From 1974 to 1983, readers who loved Laura Ingalls Wilder’s novels could tune into NBC each week and watch Little House on the Prairie, a TV series based on the adventures of her Midwestern pioneer family. Now, the iconic show is slated to hit the big screen.
According to The Hollywood Reporter, the film adaption will be made at Paramount Studios. No casting decisions have been announced, but Sean Durkin, who wrote and helmed the 2011 dramatic thriller Martha Marcy May Marlene, is set to direct.
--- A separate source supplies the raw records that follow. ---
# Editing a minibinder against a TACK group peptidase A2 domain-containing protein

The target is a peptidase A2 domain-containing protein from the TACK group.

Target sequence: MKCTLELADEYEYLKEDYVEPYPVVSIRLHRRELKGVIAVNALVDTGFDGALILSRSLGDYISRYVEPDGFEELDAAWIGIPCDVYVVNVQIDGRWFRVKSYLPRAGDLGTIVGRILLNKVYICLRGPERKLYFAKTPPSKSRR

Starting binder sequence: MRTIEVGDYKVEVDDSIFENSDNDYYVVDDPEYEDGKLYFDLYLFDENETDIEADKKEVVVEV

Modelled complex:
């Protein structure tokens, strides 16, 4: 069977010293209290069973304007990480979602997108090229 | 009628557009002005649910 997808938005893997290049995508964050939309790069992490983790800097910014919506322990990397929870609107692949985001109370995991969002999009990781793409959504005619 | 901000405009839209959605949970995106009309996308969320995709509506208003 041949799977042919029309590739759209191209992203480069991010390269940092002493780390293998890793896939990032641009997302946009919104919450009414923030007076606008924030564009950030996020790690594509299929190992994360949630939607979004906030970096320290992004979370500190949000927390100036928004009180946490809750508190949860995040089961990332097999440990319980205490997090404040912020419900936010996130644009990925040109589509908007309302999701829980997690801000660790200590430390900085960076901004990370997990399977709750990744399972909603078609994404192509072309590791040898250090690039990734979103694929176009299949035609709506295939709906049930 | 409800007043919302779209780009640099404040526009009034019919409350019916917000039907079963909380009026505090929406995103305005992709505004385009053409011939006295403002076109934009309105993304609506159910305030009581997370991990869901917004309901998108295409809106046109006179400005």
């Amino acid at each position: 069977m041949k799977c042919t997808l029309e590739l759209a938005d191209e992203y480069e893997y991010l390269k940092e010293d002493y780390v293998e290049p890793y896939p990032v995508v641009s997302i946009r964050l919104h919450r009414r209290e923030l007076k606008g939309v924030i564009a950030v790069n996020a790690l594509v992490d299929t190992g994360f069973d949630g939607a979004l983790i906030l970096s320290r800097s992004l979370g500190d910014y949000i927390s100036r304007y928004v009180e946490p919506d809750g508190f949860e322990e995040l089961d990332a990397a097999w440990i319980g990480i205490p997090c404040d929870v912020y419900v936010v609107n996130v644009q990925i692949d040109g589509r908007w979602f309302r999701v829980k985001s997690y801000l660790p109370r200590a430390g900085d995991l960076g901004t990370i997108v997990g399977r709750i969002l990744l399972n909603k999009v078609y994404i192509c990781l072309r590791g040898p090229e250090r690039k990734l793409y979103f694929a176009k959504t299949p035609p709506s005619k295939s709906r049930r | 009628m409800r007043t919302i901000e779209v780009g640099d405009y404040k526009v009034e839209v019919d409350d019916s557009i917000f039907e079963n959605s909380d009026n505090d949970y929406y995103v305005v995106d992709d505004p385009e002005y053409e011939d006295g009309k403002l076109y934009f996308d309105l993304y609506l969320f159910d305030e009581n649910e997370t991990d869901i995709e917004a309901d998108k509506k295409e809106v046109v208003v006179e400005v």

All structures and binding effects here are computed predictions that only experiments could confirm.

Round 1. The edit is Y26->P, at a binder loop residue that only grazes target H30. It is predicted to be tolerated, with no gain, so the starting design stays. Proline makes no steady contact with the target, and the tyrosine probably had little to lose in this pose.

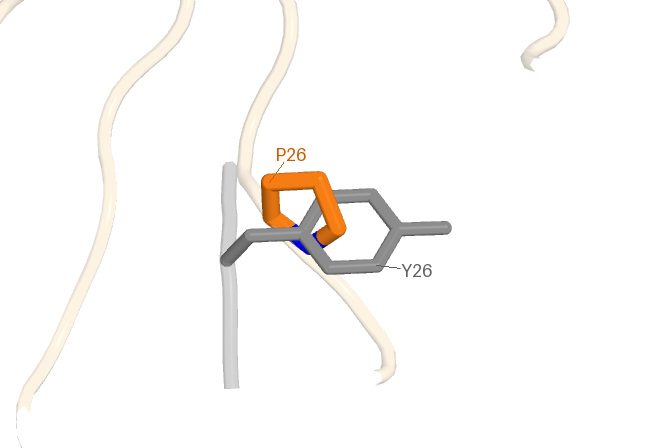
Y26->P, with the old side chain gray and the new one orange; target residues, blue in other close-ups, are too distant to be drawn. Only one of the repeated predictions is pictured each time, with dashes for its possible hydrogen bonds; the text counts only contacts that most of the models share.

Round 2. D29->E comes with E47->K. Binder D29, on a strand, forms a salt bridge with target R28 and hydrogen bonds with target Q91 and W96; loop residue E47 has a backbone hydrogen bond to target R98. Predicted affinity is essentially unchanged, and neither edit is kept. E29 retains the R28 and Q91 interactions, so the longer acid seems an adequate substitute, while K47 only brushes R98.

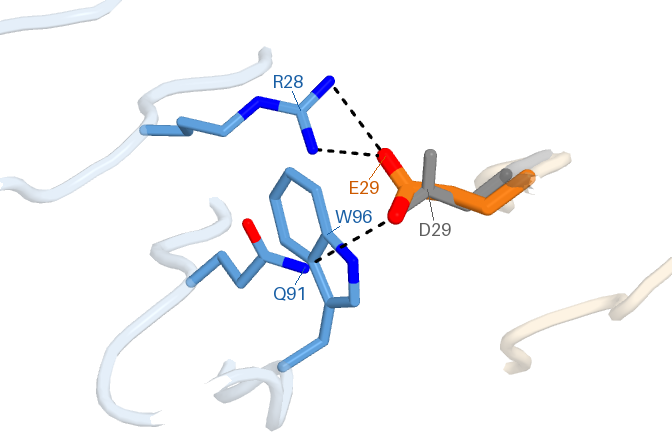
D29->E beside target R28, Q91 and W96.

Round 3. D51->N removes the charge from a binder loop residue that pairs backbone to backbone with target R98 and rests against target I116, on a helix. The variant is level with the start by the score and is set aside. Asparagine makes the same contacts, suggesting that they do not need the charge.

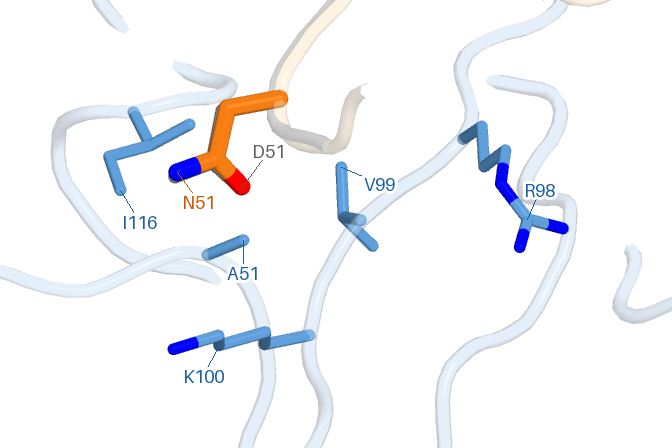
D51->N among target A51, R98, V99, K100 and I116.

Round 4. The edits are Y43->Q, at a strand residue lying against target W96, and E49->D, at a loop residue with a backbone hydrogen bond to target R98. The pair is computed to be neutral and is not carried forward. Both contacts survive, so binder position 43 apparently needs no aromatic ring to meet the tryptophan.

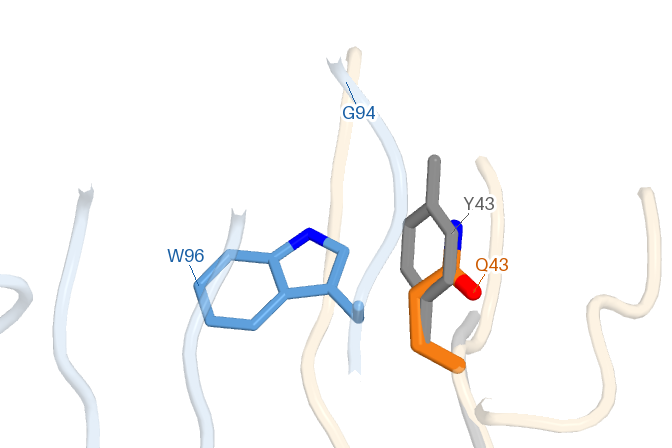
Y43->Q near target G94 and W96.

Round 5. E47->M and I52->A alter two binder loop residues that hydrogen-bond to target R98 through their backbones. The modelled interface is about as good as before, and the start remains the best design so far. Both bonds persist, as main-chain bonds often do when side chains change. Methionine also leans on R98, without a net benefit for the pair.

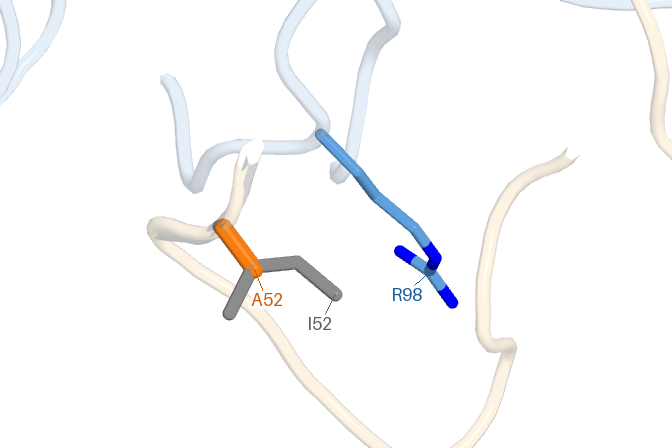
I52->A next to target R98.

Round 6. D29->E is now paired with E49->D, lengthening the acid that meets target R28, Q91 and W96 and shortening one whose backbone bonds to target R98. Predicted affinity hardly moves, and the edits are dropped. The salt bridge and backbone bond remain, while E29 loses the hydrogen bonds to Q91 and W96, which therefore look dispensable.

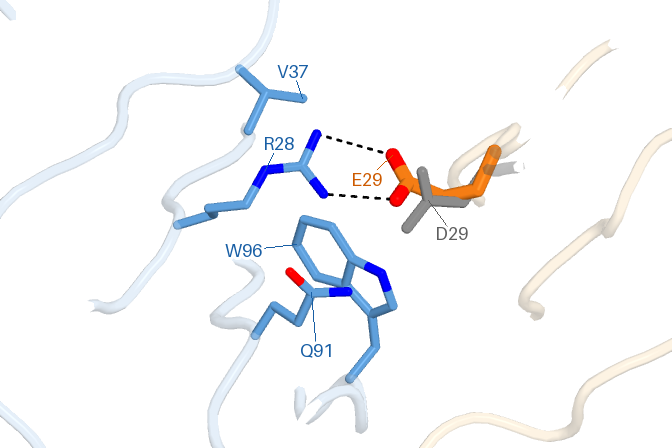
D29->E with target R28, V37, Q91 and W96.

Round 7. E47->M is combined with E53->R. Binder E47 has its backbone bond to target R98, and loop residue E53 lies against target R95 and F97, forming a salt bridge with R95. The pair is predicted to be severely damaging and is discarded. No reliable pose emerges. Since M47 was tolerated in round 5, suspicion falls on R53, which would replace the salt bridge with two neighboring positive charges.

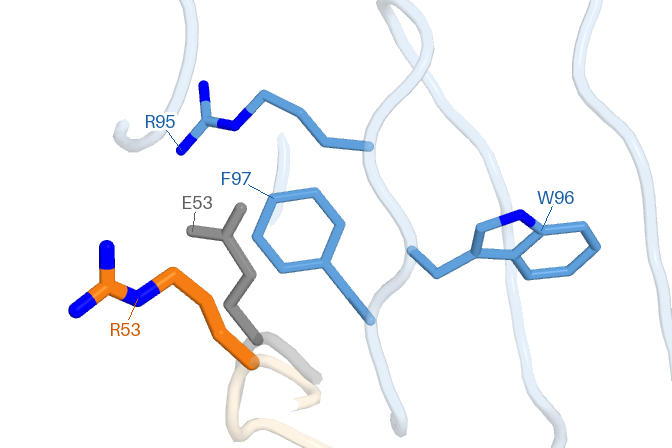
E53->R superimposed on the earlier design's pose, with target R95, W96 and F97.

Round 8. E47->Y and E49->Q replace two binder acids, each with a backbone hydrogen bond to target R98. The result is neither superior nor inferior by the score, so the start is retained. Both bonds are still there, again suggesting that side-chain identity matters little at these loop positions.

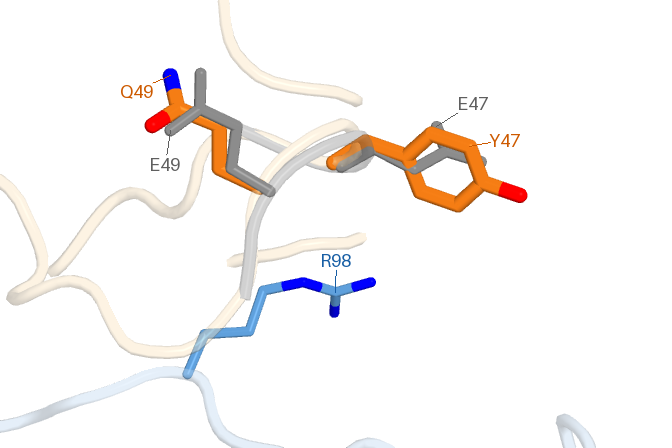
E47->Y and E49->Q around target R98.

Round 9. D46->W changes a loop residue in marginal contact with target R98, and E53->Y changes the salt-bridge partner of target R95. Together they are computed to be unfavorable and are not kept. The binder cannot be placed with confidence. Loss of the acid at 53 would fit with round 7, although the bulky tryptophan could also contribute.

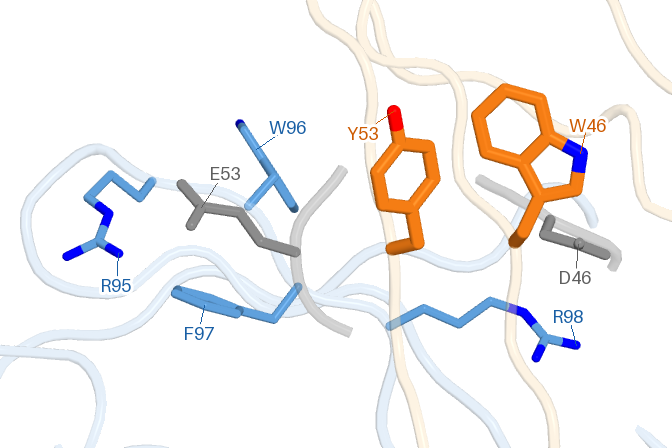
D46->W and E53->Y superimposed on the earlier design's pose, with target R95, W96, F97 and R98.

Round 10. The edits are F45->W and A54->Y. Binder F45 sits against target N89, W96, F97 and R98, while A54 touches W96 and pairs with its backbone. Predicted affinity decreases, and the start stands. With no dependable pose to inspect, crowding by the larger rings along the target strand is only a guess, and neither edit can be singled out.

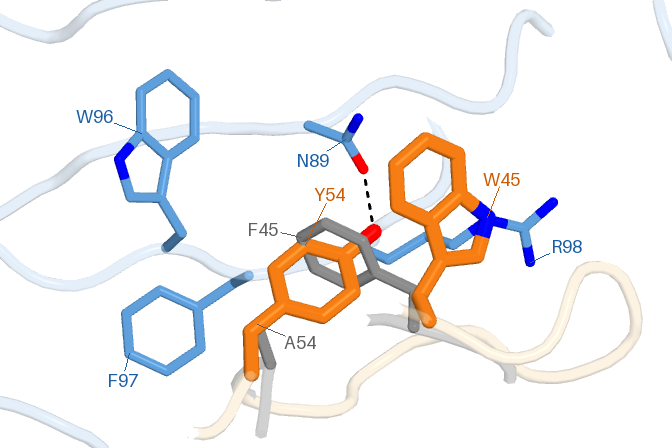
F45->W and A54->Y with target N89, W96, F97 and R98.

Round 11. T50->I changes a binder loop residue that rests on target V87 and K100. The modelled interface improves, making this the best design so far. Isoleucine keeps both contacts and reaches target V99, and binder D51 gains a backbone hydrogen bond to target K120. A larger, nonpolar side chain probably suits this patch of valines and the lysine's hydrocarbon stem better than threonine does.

Meanwhile, Abi Morgan, the film and TV writer who penned the 2015 British historical period drama Suffragette, will write the screenplay.
The NBC series—which starred Melissa Gilbert as Laura “Half-Pint” Ingalls and Michael Landon as Charles Ingalls, or “Pa”—was loosely inspired by Wilder's original works. It focused on the years that the Ingalls clan lived in Walnut Grove, Minnesota, which Wilder described in the fourth Little House book, On the Banks of Plum Creek. It also borrowed plot elements from other books in the series, including By the Shores of Silver Lake, which chronicled the years the family spent in Dakota Territory.
Younger devotees of the Little House books who never caught their small-screen treatment might be disappointed to learn that the upcoming movie will continue where the TV show left off. Still, nostalgic adults who grew up feeling a kinship with Half-Pint and her siblings will likely be thrilled to see the series finally get a proper Hollywood ending.